* _About this exercise_: The reply is to be the lines from the one with "## Design 2: Y32F/S98G" through the last line of the records below, each retyped exactly, with pictures left out.
>>
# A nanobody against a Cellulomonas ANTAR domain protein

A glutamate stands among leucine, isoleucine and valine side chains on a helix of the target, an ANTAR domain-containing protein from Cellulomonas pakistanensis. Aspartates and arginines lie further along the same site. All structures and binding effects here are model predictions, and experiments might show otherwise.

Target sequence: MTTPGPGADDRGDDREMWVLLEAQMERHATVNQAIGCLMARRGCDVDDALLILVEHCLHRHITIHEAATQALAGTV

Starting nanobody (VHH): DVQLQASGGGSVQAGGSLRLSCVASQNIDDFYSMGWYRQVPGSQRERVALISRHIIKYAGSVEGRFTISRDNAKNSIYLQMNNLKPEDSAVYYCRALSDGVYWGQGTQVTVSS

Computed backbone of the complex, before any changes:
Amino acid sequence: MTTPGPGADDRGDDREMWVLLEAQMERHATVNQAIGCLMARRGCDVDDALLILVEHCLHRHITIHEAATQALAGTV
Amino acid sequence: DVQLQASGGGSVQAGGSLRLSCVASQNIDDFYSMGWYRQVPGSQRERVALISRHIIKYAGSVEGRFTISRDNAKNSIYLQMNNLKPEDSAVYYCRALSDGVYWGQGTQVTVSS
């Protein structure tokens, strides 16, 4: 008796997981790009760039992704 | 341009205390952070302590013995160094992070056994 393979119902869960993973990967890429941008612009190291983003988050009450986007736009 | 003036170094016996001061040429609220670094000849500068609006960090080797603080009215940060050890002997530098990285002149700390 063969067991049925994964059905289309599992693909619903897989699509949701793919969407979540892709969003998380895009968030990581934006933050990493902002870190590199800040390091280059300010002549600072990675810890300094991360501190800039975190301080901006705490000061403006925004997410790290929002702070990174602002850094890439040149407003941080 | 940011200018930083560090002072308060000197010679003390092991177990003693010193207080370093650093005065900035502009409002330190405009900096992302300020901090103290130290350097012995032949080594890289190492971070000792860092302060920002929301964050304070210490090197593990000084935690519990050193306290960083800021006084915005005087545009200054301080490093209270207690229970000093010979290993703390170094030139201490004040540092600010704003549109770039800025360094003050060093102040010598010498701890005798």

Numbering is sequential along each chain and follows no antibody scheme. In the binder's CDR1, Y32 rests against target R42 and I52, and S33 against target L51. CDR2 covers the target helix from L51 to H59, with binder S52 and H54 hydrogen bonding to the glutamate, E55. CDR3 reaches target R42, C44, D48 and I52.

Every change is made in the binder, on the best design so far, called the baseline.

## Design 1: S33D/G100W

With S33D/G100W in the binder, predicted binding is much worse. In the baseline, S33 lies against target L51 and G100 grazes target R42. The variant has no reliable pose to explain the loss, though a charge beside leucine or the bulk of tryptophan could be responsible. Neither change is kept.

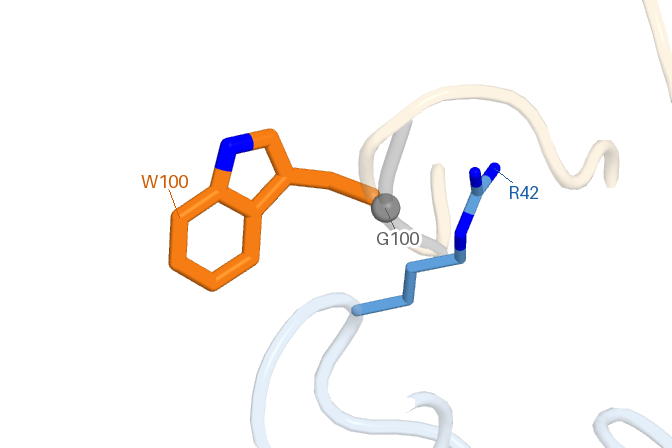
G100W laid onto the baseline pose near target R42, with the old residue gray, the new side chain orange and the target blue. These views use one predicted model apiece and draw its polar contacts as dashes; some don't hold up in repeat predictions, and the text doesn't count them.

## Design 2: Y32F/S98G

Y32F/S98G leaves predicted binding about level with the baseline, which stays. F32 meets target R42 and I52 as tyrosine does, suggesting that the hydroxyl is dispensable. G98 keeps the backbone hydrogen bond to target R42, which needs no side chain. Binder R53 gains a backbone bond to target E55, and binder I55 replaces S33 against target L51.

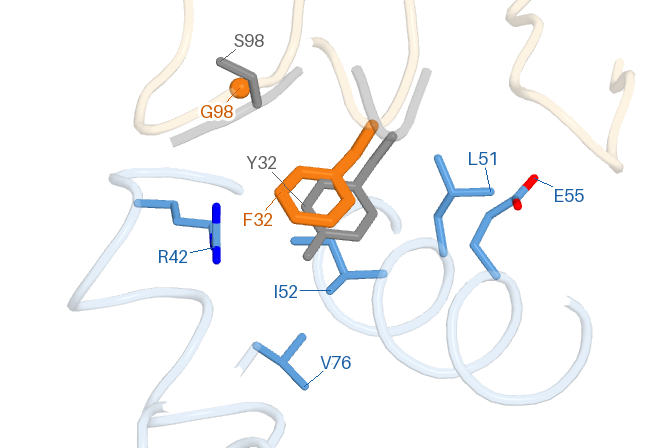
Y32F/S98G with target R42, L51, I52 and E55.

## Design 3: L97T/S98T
<<
* _Completed task_:
## Design 2: Y32F/S98G

Y32F/S98G leaves predicted binding about level with the baseline, which stays. F32 meets target R42 and I52 as tyrosine does, suggesting that the hydroxyl is dispensable. G98 keeps the backbone hydrogen bond to target R42, which needs no side chain. Binder R53 gains a backbone bond to target E55, and binder I55 replaces S33 against target L51.

Y32F/S98G with target R42, L51, I52 and E55.

## Design 3: L97T/S98T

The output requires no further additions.